▸ WORK ITEM
Each line of the records that includes "ring" should be found and copied.

-- Opening Marker --

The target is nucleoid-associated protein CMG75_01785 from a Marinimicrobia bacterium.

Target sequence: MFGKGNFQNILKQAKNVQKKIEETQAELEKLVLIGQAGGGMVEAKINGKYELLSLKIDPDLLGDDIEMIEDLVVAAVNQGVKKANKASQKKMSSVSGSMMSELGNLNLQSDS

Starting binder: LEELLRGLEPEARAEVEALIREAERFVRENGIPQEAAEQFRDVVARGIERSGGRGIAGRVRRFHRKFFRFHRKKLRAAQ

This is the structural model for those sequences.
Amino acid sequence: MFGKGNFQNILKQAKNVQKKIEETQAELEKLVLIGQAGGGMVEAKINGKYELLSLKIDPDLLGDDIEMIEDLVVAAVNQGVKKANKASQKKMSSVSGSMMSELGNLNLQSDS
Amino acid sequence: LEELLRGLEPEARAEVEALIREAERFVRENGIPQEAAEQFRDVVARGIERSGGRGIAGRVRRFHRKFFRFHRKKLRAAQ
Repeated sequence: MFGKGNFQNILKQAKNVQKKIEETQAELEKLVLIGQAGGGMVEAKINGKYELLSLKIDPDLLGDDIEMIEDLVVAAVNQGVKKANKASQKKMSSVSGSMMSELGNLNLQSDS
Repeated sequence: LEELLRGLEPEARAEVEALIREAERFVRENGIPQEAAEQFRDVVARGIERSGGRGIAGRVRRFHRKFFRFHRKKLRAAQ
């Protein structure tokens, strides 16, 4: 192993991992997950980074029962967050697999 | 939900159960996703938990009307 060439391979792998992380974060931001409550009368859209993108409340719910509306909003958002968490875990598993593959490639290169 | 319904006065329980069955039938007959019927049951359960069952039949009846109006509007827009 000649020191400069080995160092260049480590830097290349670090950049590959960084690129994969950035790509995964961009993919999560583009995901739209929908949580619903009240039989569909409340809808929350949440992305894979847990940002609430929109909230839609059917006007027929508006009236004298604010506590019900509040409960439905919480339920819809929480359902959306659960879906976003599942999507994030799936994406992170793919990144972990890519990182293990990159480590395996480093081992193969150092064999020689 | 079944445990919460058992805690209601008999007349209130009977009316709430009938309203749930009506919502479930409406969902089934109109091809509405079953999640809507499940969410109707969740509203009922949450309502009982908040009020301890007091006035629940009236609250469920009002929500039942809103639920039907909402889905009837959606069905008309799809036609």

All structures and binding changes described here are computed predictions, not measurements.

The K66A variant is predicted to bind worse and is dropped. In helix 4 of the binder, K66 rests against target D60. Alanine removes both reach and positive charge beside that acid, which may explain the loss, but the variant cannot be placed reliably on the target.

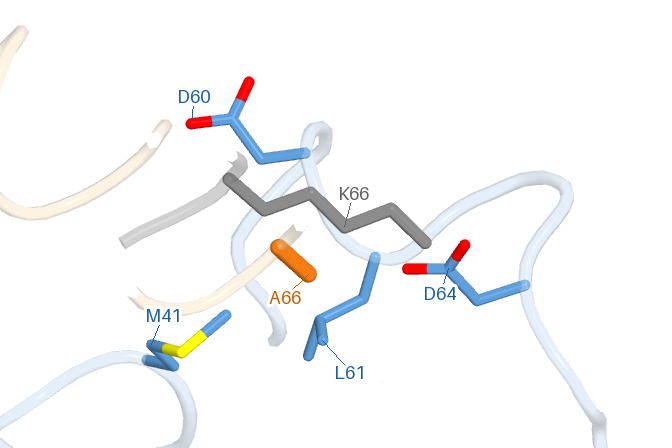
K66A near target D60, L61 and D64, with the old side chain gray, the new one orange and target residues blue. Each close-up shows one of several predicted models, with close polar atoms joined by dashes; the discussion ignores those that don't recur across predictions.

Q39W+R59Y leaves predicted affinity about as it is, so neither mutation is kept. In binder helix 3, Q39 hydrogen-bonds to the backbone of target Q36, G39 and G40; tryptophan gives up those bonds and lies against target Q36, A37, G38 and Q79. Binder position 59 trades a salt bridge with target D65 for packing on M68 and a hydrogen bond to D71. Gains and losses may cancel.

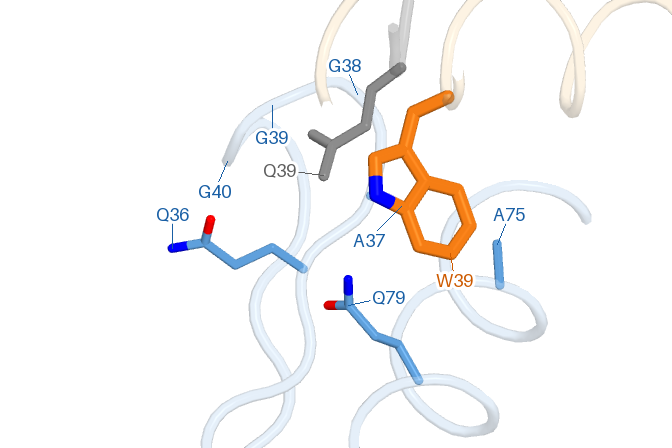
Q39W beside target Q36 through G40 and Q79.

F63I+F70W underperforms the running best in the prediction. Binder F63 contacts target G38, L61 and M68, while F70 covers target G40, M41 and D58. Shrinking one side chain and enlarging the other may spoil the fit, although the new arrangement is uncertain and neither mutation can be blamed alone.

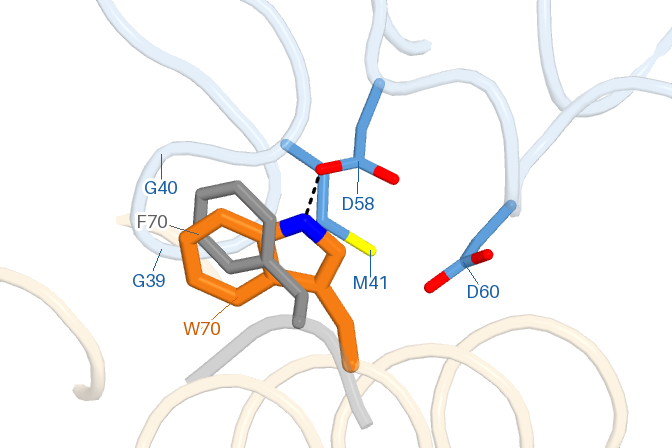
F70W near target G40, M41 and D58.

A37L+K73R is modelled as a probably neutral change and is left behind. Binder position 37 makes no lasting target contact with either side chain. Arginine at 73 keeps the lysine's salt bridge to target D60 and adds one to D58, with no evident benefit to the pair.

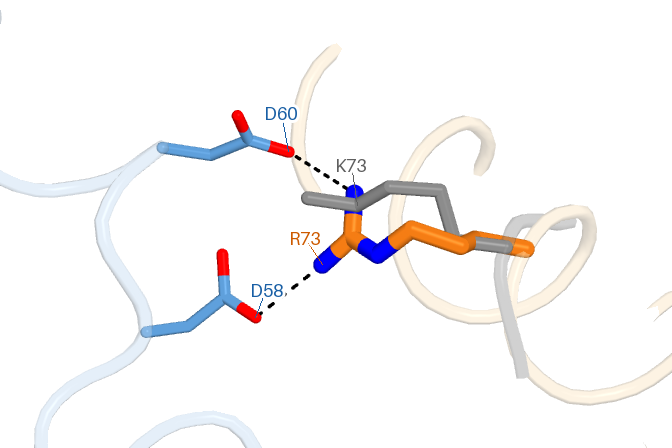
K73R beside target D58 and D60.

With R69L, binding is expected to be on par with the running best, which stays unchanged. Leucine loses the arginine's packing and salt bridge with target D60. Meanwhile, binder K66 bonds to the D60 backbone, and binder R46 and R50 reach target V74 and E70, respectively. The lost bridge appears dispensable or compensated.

-- Closing Marker --
-- Opening Marker --

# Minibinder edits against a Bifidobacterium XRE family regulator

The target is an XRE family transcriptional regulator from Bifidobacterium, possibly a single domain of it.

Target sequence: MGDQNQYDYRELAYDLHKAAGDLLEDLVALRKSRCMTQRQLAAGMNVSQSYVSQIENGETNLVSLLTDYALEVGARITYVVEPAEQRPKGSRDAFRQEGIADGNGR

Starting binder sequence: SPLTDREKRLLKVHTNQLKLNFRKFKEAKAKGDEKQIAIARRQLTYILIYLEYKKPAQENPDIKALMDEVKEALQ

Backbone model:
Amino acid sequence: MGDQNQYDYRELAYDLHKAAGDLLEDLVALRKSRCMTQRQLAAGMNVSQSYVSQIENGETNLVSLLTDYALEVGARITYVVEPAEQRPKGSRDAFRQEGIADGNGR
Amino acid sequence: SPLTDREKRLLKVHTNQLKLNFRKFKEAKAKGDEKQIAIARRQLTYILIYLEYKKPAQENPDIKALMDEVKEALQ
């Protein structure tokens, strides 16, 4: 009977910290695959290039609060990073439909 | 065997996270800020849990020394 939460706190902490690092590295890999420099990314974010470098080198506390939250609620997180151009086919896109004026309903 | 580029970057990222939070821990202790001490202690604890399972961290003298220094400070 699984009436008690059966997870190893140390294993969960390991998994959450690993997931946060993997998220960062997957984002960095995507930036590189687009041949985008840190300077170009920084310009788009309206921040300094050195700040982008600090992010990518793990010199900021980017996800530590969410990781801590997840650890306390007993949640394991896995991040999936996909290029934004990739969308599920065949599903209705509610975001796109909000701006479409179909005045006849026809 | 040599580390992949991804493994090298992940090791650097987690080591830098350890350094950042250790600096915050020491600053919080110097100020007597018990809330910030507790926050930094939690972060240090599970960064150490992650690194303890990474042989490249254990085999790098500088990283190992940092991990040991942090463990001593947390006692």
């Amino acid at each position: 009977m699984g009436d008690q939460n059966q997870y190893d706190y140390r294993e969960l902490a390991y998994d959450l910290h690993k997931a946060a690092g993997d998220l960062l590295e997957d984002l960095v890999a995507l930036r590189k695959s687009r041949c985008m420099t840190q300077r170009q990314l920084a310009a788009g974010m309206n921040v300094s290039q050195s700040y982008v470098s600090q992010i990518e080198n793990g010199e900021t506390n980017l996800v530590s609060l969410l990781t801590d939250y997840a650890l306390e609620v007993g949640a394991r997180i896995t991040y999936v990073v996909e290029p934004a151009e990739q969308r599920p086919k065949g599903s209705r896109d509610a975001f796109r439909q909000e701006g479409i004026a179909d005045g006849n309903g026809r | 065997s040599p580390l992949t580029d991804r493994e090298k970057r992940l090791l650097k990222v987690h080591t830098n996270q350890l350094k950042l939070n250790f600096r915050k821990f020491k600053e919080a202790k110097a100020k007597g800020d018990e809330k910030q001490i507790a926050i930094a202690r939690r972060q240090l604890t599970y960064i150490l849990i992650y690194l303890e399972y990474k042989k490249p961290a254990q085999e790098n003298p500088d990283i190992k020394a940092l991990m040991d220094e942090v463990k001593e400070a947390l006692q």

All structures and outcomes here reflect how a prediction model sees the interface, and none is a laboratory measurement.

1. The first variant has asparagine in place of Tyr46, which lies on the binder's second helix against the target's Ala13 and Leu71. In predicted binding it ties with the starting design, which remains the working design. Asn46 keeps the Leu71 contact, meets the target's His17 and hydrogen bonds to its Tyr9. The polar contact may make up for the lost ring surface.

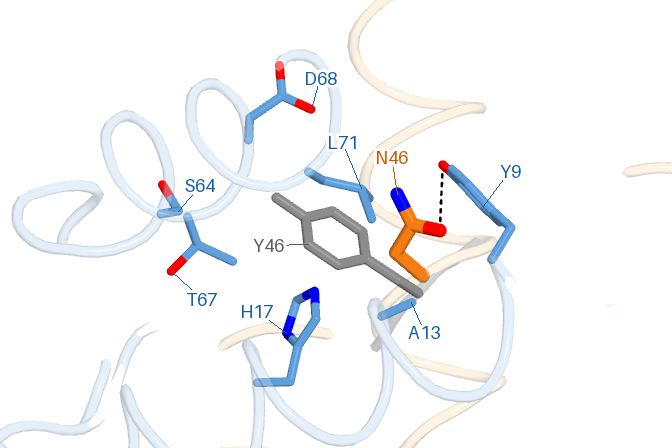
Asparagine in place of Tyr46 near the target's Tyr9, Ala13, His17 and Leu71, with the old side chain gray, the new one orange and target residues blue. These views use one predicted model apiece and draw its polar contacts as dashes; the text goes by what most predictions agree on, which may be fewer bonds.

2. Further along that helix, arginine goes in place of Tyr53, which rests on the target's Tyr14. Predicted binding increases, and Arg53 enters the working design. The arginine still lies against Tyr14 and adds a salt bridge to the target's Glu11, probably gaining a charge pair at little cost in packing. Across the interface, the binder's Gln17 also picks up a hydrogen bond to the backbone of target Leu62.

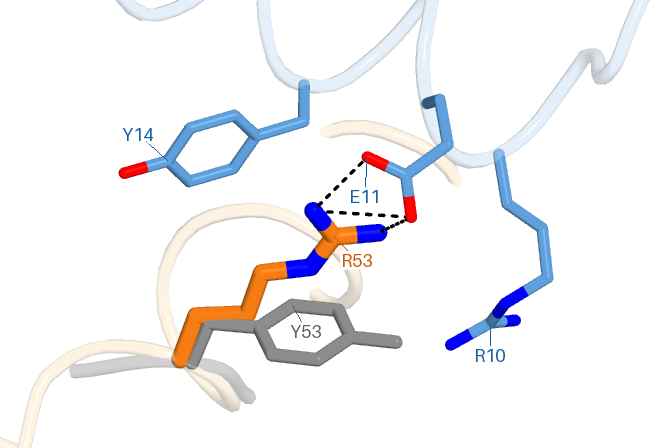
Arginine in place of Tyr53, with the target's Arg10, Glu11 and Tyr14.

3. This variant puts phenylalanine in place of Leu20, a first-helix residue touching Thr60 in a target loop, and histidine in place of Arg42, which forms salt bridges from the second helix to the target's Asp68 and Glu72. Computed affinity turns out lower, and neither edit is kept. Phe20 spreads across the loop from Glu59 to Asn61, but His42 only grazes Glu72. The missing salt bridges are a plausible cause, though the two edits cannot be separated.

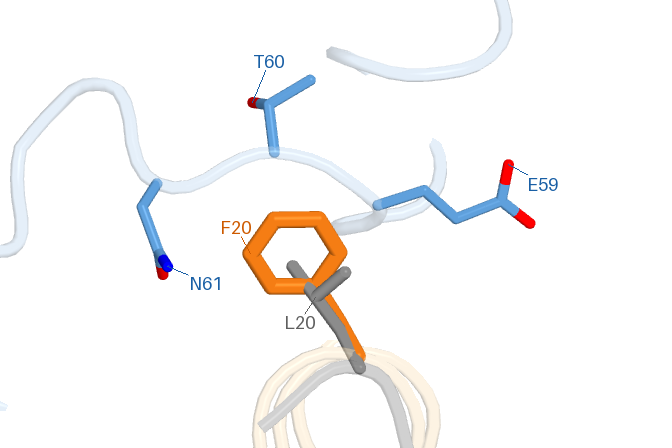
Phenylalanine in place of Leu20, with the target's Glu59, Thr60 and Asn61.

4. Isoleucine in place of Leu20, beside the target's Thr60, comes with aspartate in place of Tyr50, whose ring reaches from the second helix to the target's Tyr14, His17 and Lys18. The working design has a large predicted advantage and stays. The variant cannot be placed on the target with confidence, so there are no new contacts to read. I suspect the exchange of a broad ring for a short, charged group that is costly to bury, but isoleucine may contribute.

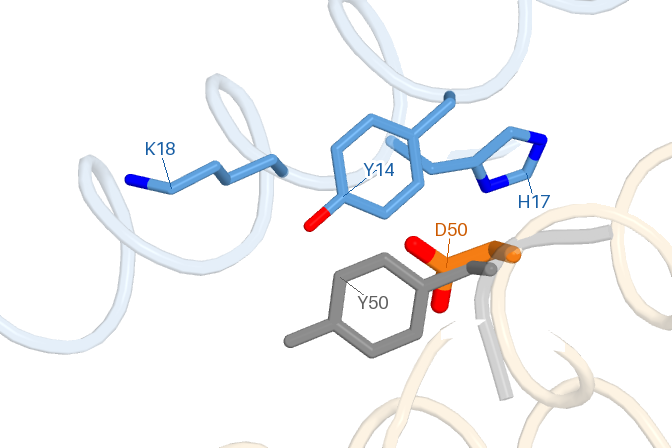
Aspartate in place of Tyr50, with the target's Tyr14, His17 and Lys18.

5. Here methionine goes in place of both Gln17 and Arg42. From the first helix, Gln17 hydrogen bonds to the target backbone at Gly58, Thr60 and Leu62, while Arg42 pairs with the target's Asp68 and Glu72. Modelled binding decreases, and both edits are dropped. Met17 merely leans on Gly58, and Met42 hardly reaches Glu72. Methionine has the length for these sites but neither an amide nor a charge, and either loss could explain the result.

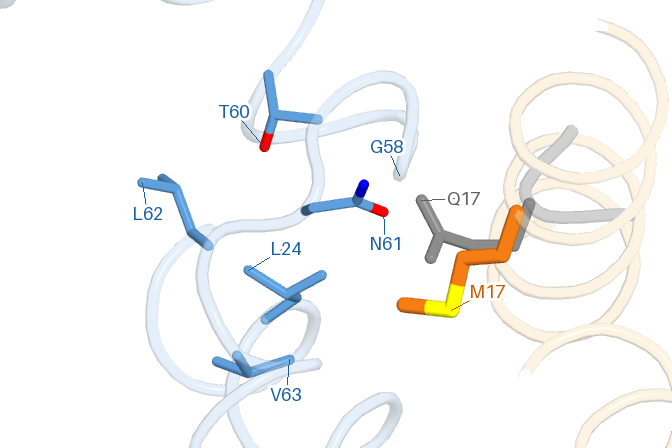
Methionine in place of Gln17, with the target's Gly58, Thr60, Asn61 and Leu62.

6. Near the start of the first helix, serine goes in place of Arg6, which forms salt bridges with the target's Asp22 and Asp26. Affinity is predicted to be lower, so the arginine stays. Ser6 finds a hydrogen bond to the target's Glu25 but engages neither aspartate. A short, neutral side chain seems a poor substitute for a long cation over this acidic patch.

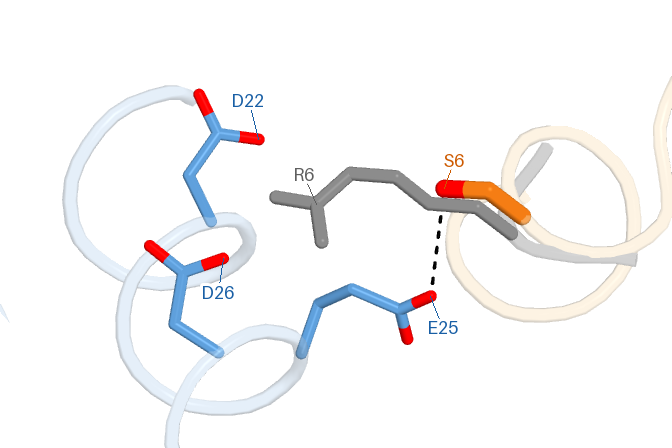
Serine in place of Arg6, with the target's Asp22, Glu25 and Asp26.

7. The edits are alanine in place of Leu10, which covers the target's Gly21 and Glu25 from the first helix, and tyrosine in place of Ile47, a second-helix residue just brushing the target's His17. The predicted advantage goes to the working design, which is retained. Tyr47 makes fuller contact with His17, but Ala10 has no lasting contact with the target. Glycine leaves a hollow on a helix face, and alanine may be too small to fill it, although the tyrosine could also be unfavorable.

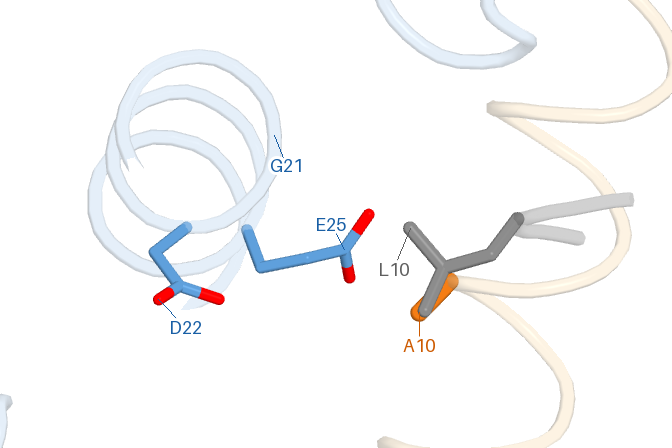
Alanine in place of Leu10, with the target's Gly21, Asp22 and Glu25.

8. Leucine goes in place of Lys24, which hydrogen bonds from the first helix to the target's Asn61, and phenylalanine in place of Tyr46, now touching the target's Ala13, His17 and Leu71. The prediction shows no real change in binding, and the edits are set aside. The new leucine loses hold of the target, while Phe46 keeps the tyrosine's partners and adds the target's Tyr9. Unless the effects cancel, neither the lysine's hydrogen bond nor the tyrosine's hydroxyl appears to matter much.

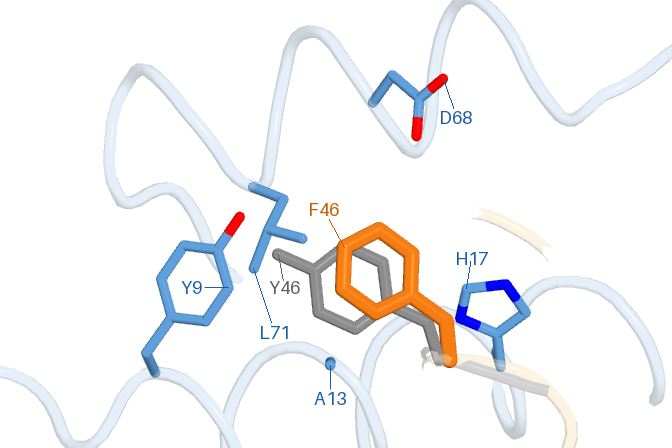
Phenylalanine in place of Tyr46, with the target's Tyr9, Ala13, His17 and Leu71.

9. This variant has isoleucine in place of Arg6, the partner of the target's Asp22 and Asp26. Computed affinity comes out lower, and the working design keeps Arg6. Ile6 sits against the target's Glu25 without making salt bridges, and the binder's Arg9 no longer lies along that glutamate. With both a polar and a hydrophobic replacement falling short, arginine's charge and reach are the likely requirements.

-- Closing Marker --

▸ SOLUTION FOR THIS PROBLEM
1. The first variant has asparagine in place of Tyr46, which lies on the binder's second helix against the target's Ala13 and Leu71. In predicted binding it ties with the starting design, which remains the working design. Asn46 keeps the Leu71 contact, meets the target's His17 and hydrogen bonds to its Tyr9. The polar contact may make up for the lost ring surface.
4. Isoleucine in place of Leu20, beside the target's Thr60, comes with aspartate in place of Tyr50, whose ring reaches from the second helix to the target's Tyr14, His17 and Lys18. The working design has a large predicted advantage and stays. The variant cannot be placed on the target with confidence, so there are no new contacts to read. I suspect the exchange of a broad ring for a short, charged group that is costly to bury, but isoleucine may contribute.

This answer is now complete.